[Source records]
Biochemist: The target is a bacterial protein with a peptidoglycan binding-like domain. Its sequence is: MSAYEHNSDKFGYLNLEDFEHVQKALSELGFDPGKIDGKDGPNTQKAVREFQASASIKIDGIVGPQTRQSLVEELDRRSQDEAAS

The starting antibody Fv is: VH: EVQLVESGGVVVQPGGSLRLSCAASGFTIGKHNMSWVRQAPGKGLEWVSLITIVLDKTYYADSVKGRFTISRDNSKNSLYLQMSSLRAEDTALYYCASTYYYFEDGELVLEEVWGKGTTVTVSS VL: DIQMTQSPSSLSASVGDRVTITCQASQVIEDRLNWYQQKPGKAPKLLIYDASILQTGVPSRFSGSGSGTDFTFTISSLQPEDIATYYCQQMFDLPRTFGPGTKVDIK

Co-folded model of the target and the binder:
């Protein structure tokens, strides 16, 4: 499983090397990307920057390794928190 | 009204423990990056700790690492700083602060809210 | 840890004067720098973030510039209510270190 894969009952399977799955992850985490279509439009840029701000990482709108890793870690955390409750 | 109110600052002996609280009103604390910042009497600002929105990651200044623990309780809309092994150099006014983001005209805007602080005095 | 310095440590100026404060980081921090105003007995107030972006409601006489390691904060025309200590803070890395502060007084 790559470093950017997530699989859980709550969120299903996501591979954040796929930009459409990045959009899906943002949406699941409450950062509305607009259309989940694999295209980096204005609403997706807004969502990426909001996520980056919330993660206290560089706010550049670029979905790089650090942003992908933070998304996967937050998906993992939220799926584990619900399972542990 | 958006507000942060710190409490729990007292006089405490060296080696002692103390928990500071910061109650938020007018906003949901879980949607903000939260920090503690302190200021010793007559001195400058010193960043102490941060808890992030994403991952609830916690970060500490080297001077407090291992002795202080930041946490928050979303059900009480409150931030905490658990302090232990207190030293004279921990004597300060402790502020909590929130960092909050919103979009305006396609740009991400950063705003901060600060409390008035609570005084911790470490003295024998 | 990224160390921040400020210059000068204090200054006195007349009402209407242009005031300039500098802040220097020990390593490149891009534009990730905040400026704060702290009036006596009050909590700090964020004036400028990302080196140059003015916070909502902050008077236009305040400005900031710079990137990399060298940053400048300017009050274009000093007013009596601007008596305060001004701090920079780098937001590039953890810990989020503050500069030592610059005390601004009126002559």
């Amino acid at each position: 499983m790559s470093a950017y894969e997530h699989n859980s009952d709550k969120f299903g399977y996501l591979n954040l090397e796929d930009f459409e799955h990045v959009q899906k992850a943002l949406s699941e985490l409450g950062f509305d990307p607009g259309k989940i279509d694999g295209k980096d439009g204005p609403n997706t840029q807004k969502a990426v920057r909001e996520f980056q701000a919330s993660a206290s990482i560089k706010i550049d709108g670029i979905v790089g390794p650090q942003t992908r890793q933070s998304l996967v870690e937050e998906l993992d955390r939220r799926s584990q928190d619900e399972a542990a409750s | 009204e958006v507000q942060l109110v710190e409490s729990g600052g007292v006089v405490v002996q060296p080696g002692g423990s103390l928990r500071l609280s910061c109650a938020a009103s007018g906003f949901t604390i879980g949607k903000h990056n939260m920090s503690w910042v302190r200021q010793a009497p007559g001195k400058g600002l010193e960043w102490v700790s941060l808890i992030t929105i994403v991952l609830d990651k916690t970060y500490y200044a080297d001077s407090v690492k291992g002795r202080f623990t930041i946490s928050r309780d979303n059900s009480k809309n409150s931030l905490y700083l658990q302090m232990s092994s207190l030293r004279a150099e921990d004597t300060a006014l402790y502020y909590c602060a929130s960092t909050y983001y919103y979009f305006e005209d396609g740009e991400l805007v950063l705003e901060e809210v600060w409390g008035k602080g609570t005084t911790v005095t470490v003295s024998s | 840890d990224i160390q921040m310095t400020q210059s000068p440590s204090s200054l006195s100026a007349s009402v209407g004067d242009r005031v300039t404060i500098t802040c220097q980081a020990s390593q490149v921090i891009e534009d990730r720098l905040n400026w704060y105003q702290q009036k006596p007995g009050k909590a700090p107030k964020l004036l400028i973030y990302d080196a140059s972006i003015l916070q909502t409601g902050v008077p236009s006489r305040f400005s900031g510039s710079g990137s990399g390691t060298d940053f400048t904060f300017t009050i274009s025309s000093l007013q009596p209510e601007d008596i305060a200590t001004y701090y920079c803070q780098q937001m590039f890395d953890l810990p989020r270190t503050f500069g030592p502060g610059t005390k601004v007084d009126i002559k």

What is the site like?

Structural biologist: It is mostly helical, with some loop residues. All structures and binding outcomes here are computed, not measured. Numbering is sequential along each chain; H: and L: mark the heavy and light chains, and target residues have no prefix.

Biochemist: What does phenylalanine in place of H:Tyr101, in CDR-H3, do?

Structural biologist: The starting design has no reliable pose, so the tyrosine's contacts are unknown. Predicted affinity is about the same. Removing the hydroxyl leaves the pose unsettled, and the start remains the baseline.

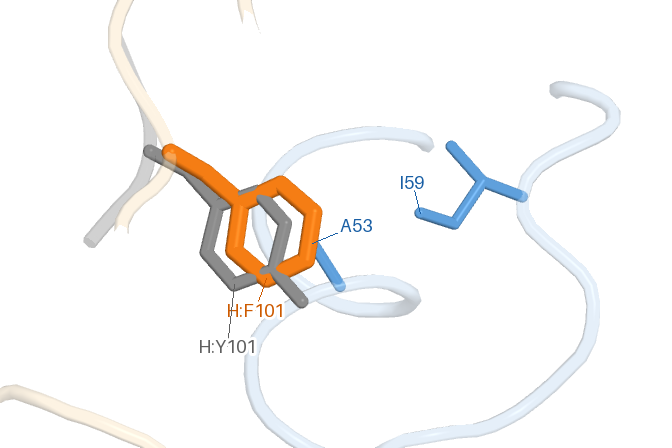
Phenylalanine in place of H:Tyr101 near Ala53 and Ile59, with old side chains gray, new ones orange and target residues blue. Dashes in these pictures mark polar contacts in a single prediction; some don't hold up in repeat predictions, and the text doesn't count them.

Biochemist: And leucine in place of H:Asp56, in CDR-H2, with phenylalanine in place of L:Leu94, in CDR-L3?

◆ ACTION ITEM ◆
Write out the data word for word, with every picture dropped.

◆ SOLUTION BELOW ◆
Biochemist: The target is a bacterial protein with a peptidoglycan binding-like domain. Its sequence is: MSAYEHNSDKFGYLNLEDFEHVQKALSELGFDPGKIDGKDGPNTQKAVREFQASASIKIDGIVGPQTRQSLVEELDRRSQDEAAS

The starting antibody Fv is: VH: EVQLVESGGVVVQPGGSLRLSCAASGFTIGKHNMSWVRQAPGKGLEWVSLITIVLDKTYYADSVKGRFTISRDNSKNSLYLQMSSLRAEDTALYYCASTYYYFEDGELVLEEVWGKGTTVTVSS VL: DIQMTQSPSSLSASVGDRVTITCQASQVIEDRLNWYQQKPGKAPKLLIYDASILQTGVPSRFSGSGSGTDFTFTISSLQPEDIATYYCQQMFDLPRTFGPGTKVDIK

Co-folded model of the target and the binder:
């Protein structure tokens, strides 16, 4: 499983090397990307920057390794928190 | 009204423990990056700790690492700083602060809210 | 840890004067720098973030510039209510270190 894969009952399977799955992850985490279509439009840029701000990482709108890793870690955390409750 | 109110600052002996609280009103604390910042009497600002929105990651200044623990309780809309092994150099006014983001005209805007602080005095 | 310095440590100026404060980081921090105003007995107030972006409601006489390691904060025309200590803070890395502060007084 790559470093950017997530699989859980709550969120299903996501591979954040796929930009459409990045959009899906943002949406699941409450950062509305607009259309989940694999295209980096204005609403997706807004969502990426909001996520980056919330993660206290560089706010550049670029979905790089650090942003992908933070998304996967937050998906993992939220799926584990619900399972542990 | 958006507000942060710190409490729990007292006089405490060296080696002692103390928990500071910061109650938020007018906003949901879980949607903000939260920090503690302190200021010793007559001195400058010193960043102490941060808890992030994403991952609830916690970060500490080297001077407090291992002795202080930041946490928050979303059900009480409150931030905490658990302090232990207190030293004279921990004597300060402790502020909590929130960092909050919103979009305006396609740009991400950063705003901060600060409390008035609570005084911790470490003295024998 | 990224160390921040400020210059000068204090200054006195007349009402209407242009005031300039500098802040220097020990390593490149891009534009990730905040400026704060702290009036006596009050909590700090964020004036400028990302080196140059003015916070909502902050008077236009305040400005900031710079990137990399060298940053400048300017009050274009000093007013009596601007008596305060001004701090920079780098937001590039953890810990989020503050500069030592610059005390601004009126002559």
């Amino acid at each position: 499983m790559s470093a950017y894969e997530h699989n859980s009952d709550k969120f299903g399977y996501l591979n954040l090397e796929d930009f459409e799955h990045v959009q899906k992850a943002l949406s699941e985490l409450g950062f509305d990307p607009g259309k989940i279509d694999g295209k980096d439009g204005p609403n997706t840029q807004k969502a990426v920057r909001e996520f980056q701000a919330s993660a206290s990482i560089k706010i550049d709108g670029i979905v790089g390794p650090q942003t992908r890793q933070s998304l996967v870690e937050e998906l993992d955390r939220r799926s584990q928190d619900e399972a542990a409750s | 009204e958006v507000q942060l109110v710190e409490s729990g600052g007292v006089v405490v002996q060296p080696g002692g423990s103390l928990r500071l609280s910061c109650a938020a009103s007018g906003f949901t604390i879980g949607k903000h990056n939260m920090s503690w910042v302190r200021q010793a009497p007559g001195k400058g600002l010193e960043w102490v700790s941060l808890i992030t929105i994403v991952l609830d990651k916690t970060y500490y200044a080297d001077s407090v690492k291992g002795r202080f623990t930041i946490s928050r309780d979303n059900s009480k809309n409150s931030l905490y700083l658990q302090m232990s092994s207190l030293r004279a150099e921990d004597t300060a006014l402790y502020y909590c602060a929130s960092t909050y983001y919103y979009f305006e005209d396609g740009e991400l805007v950063l705003e901060e809210v600060w409390g008035k602080g609570t005084t911790v005095t470490v003295s024998s | 840890d990224i160390q921040m310095t400020q210059s000068p440590s204090s200054l006195s100026a007349s009402v209407g004067d242009r005031v300039t404060i500098t802040c220097q980081a020990s390593q490149v921090i891009e534009d990730r720098l905040n400026w704060y105003q702290q009036k006596p007995g009050k909590a700090p107030k964020l004036l400028i973030y990302d080196a140059s972006i003015l916070q909502t409601g902050v008077p236009s006489r305040f400005s900031g510039s710079g990137s990399g390691t060298d940053f400048t904060f300017t009050i274009s025309s000093l007013q009596p209510e601007d008596i305060a200590t001004y701090y920079c803070q780098q937001m590039f890395d953890l810990p989020r270190t503050f500069g030592p502060g610059t005390k601004v007084d009126i002559k």

What is the site like?

Structural biologist: It is mostly helical, with some loop residues. All structures and binding outcomes here are computed, not measured. Numbering is sequential along each chain; H: and L: mark the heavy and light chains, and target residues have no prefix.

Biochemist: What does phenylalanine in place of H:Tyr101, in CDR-H3, do?

Structural biologist: The starting design has no reliable pose, so the tyrosine's contacts are unknown. Predicted affinity is about the same. Removing the hydroxyl leaves the pose unsettled, and the start remains the baseline.

Phenylalanine in place of H:Tyr101 near Ala53 and Ile59, with old side chains gray, new ones orange and target residues blue. Dashes in these pictures mark polar contacts in a single prediction; some don't hold up in repeat predictions, and the text doesn't count them.

Biochemist: And leucine in place of H:Asp56, in CDR-H2, with phenylalanine in place of L:Leu94, in CDR-L3?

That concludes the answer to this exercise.